Daniel "Tiger" Schulmann (born July 2, 1962) is an American Kyokushin Karate and mixed martial arts trainer. Daniel Schulmann has trained many pro fighters including Jimmie Rivera, Lyman Good, Shane Burgos, Julio Arce, and Uriah Hall.

==Early life==
Daniel Schulmann was born September 19, 1959 in New York City to a Jewish family. He began training in the martial arts in kyokushin karate at the age of six in New York City. He trained and competed throughout the United States, and internationally in Japan and Israel. As an adult, he has trained in grappling, boxing, kickboxing, and other martial arts disciplines.

==Professional career==
Schulmann was the North American Mas Oyama Full-Contact Karate Champion for six consecutive years (1979–1984). In 1979, he was also the United States representative in the World Open Full-Contact Karate Championships in Tokyo. He was the youngest fighter, one of only eight fighters chosen nationwide. Schulmann was inducted into the North American Grappling Association Hall of Fame as a founding member in 2005 and the New Jersey Martial Arts Hall of Fame with the “Lifetime Achievement Award” in 2013.

==Tiger Schulmann's Martial Arts==
Tiger Schulmann's Martial Arts (TSMA) has 55 schools in five states.

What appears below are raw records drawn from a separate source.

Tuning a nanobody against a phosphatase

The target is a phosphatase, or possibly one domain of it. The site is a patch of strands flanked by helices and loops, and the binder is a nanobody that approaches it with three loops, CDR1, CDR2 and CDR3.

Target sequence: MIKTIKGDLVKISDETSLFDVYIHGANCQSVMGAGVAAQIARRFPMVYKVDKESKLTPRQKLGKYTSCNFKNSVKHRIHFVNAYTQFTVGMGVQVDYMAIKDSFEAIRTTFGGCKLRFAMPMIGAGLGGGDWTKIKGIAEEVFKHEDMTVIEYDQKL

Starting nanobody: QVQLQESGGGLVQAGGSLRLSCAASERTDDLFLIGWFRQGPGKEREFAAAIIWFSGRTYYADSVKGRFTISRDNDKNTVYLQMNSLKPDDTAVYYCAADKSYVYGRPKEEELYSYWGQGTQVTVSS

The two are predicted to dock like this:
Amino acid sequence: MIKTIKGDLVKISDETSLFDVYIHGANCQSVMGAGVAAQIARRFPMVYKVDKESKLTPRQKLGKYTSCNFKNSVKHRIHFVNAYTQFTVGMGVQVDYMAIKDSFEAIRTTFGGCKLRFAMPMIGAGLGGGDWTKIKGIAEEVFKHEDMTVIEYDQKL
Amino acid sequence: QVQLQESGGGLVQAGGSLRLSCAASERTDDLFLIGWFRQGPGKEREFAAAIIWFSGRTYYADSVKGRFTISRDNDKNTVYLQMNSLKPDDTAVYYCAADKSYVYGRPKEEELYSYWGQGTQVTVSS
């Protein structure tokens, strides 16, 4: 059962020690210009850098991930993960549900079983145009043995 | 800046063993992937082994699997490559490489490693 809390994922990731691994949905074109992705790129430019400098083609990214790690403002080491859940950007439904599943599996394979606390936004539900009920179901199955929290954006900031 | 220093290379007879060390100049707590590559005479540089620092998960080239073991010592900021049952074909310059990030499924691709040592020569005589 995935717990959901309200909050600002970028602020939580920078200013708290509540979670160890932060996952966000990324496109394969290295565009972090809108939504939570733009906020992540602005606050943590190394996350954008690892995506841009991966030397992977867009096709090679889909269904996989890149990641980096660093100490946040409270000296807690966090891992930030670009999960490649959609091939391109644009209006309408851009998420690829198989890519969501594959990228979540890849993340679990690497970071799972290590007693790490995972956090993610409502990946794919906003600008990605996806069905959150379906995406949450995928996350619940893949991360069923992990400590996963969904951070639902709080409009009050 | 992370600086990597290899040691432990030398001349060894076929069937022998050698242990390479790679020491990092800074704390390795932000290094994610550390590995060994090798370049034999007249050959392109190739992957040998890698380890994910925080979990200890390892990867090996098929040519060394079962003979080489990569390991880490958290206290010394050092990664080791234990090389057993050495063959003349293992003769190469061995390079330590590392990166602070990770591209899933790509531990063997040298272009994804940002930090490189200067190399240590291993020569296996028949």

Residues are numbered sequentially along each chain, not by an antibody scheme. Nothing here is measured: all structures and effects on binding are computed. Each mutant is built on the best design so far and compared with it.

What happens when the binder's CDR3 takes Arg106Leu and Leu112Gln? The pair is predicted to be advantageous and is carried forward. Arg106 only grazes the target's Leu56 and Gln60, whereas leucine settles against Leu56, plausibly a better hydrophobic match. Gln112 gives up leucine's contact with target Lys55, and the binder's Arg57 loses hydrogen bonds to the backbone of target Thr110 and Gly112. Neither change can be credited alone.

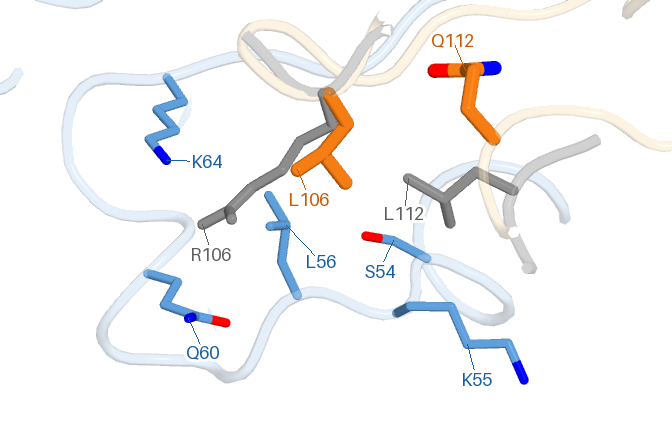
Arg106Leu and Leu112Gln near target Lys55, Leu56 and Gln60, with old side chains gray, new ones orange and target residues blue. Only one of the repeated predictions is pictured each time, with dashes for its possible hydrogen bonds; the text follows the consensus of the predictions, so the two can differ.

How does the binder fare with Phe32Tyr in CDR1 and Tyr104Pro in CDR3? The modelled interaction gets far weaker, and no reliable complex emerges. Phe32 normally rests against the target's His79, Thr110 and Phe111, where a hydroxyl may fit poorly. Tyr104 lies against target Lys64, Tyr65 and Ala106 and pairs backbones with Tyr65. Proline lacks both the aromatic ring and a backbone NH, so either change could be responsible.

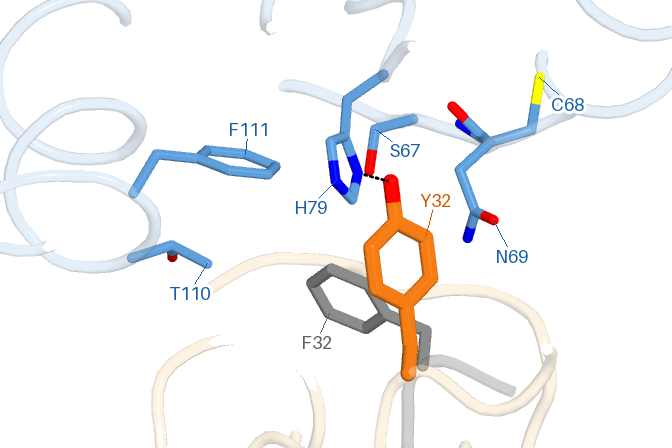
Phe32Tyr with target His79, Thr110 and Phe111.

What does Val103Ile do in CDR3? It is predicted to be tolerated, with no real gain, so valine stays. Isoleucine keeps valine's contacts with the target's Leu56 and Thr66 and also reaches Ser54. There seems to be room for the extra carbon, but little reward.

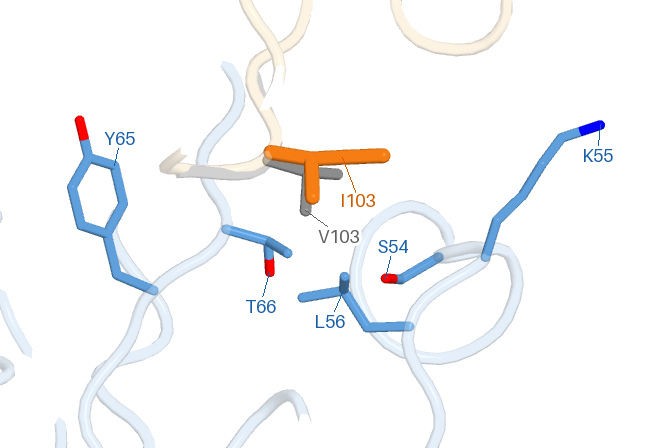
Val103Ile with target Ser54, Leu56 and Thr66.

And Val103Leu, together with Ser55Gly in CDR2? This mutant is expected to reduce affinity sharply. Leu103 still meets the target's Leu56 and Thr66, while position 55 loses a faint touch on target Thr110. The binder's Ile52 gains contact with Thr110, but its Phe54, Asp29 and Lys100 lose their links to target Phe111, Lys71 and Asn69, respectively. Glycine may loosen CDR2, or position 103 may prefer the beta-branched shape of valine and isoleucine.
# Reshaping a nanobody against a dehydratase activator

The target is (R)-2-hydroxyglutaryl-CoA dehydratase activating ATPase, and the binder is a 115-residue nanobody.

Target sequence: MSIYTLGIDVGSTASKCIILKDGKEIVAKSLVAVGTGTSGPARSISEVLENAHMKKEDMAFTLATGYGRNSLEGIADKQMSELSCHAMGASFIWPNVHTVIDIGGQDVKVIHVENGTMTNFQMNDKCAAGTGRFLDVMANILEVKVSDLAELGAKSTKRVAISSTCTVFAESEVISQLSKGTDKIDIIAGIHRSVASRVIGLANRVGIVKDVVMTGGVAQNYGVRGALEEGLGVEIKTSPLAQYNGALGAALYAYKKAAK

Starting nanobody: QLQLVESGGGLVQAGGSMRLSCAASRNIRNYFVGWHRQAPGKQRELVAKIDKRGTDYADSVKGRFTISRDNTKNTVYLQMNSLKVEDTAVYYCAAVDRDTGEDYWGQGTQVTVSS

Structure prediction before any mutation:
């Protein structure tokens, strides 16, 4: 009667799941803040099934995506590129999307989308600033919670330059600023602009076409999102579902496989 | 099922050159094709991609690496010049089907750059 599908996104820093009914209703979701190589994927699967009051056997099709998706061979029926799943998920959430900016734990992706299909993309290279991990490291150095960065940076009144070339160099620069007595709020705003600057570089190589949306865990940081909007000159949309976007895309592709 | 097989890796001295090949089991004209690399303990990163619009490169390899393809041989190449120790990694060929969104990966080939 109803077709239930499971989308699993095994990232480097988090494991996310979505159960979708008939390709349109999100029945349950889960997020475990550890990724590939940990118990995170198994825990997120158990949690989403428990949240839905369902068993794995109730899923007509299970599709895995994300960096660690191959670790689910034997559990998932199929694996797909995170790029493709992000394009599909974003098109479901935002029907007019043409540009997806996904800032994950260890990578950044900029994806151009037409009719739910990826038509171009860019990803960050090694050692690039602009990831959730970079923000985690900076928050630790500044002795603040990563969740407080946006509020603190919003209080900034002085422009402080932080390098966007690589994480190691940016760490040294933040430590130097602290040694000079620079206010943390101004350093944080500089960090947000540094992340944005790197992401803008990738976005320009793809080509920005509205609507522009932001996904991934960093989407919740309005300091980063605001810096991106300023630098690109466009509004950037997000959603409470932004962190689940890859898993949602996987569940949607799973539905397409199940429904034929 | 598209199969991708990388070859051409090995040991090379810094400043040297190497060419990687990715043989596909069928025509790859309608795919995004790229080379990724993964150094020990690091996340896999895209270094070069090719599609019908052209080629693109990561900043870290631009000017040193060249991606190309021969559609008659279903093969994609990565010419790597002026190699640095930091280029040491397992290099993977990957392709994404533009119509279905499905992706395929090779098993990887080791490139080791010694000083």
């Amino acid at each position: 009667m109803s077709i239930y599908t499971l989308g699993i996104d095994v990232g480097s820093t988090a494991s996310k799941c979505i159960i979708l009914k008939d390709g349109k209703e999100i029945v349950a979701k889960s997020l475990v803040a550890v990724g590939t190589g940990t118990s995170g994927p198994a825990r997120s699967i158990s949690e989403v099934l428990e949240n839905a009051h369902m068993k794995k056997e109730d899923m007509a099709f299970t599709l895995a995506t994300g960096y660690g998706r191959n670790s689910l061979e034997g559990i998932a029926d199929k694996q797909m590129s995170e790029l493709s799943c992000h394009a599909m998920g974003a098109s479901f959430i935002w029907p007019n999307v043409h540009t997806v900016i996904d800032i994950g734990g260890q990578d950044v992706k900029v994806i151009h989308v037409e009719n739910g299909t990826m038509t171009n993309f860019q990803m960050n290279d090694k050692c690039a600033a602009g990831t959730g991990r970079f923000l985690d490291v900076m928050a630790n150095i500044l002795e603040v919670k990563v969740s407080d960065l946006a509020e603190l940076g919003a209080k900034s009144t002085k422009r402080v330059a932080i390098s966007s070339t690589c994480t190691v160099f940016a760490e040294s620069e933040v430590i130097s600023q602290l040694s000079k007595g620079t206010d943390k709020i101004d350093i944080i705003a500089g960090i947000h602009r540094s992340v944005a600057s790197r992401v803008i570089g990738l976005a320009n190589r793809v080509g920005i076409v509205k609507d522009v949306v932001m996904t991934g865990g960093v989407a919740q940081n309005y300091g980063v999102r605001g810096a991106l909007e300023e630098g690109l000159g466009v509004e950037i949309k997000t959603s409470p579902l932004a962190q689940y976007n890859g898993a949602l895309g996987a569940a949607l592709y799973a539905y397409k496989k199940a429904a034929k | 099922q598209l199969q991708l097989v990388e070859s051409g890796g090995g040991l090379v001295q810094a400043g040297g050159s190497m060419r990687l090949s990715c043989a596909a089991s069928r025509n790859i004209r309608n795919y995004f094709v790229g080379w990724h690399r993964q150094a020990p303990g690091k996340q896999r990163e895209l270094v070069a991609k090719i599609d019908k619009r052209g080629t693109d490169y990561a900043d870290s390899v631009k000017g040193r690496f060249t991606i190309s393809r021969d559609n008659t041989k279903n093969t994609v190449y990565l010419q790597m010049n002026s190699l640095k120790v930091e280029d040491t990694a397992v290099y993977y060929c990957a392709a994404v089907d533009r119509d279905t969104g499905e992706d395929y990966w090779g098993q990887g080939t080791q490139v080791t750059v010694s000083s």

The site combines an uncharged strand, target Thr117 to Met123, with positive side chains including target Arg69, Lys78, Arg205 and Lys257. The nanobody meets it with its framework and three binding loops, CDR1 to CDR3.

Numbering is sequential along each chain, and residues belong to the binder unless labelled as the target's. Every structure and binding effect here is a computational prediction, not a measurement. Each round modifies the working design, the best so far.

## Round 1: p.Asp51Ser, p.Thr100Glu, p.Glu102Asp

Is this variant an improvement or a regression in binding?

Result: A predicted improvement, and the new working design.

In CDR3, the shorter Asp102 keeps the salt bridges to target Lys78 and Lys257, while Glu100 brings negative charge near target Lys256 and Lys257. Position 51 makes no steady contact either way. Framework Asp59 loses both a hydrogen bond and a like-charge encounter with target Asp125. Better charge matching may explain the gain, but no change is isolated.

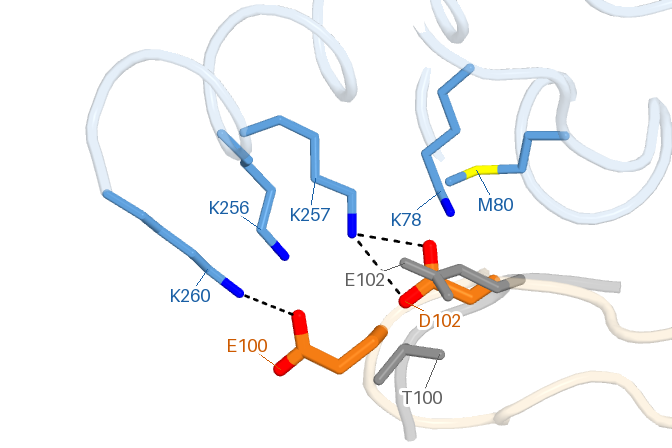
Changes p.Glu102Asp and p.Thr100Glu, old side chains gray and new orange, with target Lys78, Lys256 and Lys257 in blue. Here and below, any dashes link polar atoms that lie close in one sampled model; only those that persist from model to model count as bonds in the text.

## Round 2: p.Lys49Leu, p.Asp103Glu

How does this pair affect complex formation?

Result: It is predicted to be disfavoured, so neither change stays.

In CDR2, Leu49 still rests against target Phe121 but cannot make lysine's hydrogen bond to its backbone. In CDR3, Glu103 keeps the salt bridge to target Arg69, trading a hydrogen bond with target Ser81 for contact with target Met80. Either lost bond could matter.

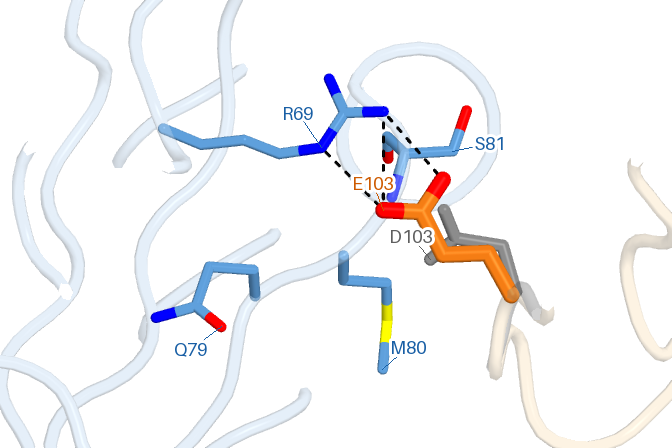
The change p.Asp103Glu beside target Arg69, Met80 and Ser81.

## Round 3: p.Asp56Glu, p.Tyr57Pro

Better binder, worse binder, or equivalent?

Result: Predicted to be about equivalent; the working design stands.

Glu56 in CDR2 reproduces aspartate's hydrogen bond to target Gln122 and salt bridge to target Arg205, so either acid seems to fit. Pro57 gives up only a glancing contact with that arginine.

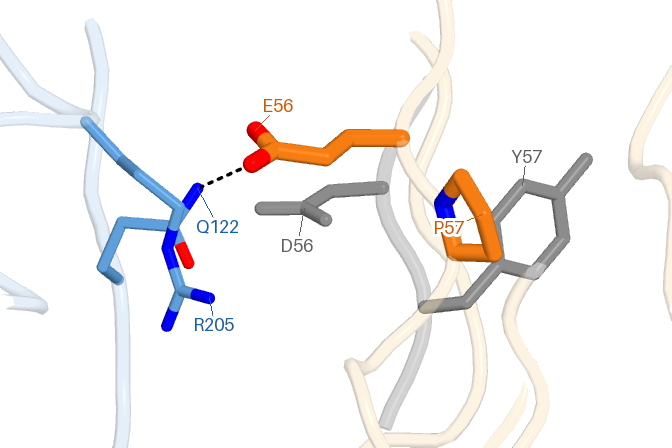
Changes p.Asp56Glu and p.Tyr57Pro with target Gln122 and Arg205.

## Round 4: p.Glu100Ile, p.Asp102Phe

At TSMA, students are taught self-defense, including submission grappling (jiujitsu), and a hybrid style of kyokushin and kickboxing. Some TSMA students have competed in national MMA-style events such as in the UFC and for Bellator MMA.

In 2000, TSMA was fined $195,000 by the NY Attorney General for deceptive business practices.

The company is headquartered in Elmwood Park, New Jersey.